Il MAXXI BVLGARI Prize è un importante progetto per il sostegno e la promozione dei giovani artisti. Nasce in continuità con il Premio MAXXI, nucleo fondante della collezione del museo e trampolino di lancio per tanti giovani talenti (come Yuri Ancarani, Giorgio Andreotta Calò, Vanessa Beecroft, Lara Favaretto, Nico Vascellari, Francesco Vezzoli e molti altri) e ne rappresenta l’evoluzione.

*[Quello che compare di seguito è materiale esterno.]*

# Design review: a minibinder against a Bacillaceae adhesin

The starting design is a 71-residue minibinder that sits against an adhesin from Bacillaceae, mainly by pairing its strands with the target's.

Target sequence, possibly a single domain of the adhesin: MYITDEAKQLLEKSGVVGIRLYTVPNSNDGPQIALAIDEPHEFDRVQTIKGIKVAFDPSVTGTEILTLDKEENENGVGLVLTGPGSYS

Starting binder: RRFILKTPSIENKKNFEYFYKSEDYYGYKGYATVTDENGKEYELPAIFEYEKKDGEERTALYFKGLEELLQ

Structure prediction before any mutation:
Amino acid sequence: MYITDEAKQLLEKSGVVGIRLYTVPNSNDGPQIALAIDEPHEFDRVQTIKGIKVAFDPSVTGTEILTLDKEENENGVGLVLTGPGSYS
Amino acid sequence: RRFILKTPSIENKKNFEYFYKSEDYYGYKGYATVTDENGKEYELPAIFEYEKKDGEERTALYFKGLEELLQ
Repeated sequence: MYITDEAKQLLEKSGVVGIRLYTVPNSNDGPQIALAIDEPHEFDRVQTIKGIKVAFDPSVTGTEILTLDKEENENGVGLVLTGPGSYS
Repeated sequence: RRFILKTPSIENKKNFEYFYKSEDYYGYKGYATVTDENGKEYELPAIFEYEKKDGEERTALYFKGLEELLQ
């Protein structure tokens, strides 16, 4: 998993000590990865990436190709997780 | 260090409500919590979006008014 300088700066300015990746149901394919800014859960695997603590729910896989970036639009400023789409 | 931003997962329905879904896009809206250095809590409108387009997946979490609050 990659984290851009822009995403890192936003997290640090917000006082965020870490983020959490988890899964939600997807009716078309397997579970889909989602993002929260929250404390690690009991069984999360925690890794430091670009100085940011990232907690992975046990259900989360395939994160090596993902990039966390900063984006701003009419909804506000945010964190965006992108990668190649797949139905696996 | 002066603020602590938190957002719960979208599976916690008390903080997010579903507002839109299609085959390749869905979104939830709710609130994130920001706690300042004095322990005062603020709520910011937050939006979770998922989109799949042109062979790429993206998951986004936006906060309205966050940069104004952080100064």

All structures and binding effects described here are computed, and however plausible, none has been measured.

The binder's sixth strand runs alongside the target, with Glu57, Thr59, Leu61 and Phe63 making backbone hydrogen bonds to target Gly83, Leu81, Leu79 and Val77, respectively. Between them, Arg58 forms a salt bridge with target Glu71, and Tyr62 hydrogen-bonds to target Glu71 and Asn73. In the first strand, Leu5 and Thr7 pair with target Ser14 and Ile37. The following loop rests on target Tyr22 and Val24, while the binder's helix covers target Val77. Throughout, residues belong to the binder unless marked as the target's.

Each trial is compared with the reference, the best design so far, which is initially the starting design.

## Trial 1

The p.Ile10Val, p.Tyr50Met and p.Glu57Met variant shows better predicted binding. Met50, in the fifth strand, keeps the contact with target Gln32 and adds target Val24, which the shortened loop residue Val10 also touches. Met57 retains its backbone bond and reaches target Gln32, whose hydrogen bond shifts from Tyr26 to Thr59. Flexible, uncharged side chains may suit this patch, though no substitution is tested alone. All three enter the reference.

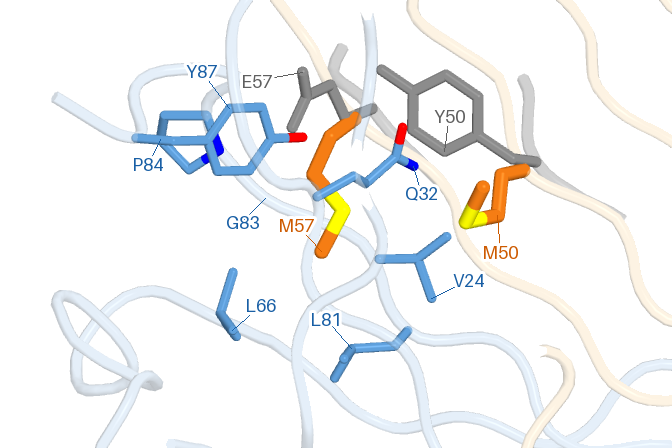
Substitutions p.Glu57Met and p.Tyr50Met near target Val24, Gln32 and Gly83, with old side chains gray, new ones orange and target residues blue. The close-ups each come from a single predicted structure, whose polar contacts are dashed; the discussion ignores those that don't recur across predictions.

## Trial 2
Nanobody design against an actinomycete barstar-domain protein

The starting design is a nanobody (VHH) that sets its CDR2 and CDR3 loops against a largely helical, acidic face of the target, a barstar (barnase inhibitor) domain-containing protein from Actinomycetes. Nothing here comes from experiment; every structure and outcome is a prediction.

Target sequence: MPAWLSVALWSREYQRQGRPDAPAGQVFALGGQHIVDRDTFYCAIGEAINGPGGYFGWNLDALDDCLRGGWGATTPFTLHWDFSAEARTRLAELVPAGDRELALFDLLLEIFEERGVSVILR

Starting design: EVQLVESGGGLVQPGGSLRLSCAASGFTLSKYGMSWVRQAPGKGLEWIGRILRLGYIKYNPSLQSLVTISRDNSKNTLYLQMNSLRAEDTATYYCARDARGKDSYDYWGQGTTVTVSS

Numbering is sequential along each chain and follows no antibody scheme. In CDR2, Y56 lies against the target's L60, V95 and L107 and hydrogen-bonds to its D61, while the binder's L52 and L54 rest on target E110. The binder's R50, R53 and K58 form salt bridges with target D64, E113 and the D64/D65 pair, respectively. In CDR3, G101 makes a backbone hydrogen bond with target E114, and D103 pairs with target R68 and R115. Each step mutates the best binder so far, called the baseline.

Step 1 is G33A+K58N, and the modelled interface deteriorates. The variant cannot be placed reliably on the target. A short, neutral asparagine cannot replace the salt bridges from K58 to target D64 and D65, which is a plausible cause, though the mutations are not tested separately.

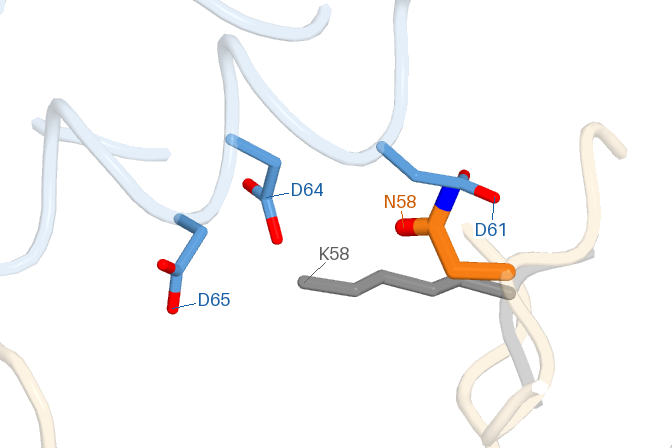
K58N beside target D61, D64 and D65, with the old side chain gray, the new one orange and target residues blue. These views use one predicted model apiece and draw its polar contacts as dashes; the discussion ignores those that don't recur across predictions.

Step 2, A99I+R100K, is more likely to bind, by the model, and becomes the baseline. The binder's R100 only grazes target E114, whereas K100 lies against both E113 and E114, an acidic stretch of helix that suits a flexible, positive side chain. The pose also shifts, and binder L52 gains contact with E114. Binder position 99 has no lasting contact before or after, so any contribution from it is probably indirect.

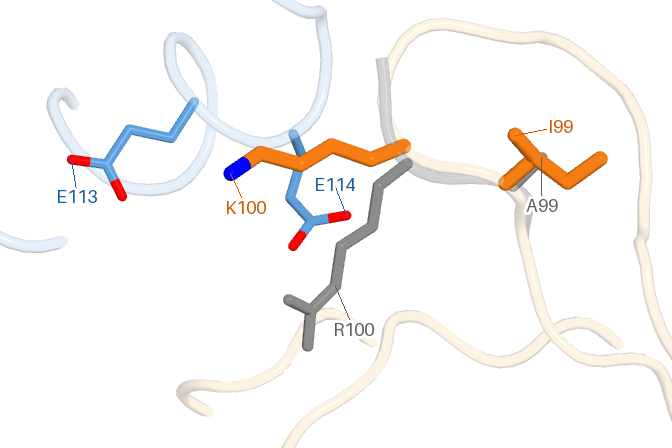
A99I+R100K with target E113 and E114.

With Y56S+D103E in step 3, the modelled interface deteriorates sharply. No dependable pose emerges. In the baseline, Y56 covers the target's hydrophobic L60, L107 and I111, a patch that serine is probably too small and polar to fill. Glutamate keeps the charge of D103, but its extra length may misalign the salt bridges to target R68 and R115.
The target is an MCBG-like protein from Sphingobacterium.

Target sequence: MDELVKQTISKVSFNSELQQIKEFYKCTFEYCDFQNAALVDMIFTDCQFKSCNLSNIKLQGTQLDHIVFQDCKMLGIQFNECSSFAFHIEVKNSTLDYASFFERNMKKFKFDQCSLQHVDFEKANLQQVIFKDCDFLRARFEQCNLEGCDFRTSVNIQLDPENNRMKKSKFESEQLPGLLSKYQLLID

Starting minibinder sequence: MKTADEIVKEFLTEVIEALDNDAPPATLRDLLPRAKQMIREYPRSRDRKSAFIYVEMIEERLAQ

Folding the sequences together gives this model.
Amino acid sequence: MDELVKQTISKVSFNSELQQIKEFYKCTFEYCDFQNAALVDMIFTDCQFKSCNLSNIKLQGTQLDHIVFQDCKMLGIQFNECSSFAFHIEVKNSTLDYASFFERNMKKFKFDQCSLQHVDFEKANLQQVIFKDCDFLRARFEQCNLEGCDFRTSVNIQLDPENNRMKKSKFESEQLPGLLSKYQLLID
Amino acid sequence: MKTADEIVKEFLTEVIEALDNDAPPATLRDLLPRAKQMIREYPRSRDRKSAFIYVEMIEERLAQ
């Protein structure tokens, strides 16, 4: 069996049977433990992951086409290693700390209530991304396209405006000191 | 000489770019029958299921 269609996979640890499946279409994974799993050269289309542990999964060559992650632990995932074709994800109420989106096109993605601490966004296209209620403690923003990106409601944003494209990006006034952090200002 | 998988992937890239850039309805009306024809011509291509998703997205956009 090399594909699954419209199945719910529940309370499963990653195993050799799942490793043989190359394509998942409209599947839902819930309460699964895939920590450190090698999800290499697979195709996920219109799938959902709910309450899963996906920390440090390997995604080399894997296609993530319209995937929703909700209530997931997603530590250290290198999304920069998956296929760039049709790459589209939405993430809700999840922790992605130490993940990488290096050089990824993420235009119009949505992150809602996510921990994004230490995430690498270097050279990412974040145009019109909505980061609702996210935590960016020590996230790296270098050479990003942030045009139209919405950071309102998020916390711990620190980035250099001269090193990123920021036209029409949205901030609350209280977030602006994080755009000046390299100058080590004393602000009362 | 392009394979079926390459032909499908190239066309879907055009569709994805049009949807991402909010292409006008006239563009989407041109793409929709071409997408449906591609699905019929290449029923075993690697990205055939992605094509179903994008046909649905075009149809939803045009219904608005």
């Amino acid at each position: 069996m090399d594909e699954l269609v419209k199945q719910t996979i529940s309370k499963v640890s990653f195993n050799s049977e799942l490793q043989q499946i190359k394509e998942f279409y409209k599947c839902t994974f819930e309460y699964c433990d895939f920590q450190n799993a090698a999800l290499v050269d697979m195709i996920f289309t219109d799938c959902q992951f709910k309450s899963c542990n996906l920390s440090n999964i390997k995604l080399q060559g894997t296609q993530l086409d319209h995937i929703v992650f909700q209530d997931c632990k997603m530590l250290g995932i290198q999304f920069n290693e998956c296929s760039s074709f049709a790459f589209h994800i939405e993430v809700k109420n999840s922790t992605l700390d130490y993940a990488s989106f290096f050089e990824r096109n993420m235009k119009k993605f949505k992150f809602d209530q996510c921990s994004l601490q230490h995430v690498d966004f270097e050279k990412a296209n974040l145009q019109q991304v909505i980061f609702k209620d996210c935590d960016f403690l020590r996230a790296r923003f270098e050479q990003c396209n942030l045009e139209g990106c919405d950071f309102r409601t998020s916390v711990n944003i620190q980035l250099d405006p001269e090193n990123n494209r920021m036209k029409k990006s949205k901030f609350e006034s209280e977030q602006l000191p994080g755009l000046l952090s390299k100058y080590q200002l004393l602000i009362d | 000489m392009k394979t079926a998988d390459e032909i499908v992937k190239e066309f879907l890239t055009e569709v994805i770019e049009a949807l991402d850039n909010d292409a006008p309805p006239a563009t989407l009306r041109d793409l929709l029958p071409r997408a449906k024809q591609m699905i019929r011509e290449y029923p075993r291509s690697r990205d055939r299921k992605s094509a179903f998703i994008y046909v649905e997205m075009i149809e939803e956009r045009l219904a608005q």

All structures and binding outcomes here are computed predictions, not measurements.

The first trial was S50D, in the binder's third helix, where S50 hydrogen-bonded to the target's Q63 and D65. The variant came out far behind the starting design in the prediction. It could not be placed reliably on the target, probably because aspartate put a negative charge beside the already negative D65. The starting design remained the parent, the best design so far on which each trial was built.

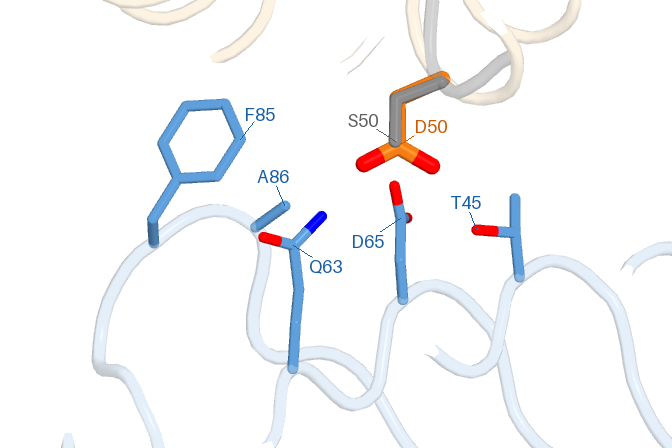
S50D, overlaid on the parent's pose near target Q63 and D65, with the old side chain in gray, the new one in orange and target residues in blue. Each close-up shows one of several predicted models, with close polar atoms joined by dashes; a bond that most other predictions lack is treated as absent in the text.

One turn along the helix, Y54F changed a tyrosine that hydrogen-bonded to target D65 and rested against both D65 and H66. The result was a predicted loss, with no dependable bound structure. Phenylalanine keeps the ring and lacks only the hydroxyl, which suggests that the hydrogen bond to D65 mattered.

Grazie alla straordinaria partnership con Bvlgari, oggi il Premio si rinnova, cresce, allarga i propri orizzonti, con l’obiettivo di promuovere e valorizzare non più solo artisti di nazionalità italiana, ma anche artisti stranieri che abbiano prodotto negli ultimi due anni un nuovo progetto in Italia nell’ambito di istituzioni pubbliche e realtà private.

MAXXI BVLGARI PRIZE: GIURIA INTERNAZIONALE 


  • David Elliott ;
  • Hou Hanru ;
  • Yuko Hasegawa ;
  • Hans Ulrich Obrist ;
  • Bartolomeo Pietromarchi .


PREMIO MAXXI BULGARI: SELEZIONATORI

I tre artisti finalisti dell’edizione 2018 sono stati scelti da una giuria internazionale fra una serie di nomi selezionati da alcuni dei più sensibili e rinomati giovani curatori e critici italiani:


  • Edoardo Bonaspetti, direttore e fondatore della rivista, casa editoriale e agenzia Mousse;
  • Ludovica Carbotta, artista, una dei finalisti dell’edizione 2016; attualmente, vive e lavora in Olanda;
  • Luca Lo Pinto, curatore presso il Kunsthalle Wien e fondatore della rivista e della casa editrice Nero;
  • Matteo Lucchetti, curatore del dipartimento Mostre e Programmi Pubblici del Centro d’Arte Contemporanea
  • (BAK) di Utrecht – Olanda;
  • Roberta Tenconi, curatore presso la Hangar Bicocca Pirelli di Milano;
  • Chiara Vecchiarelli, curatore indipendente.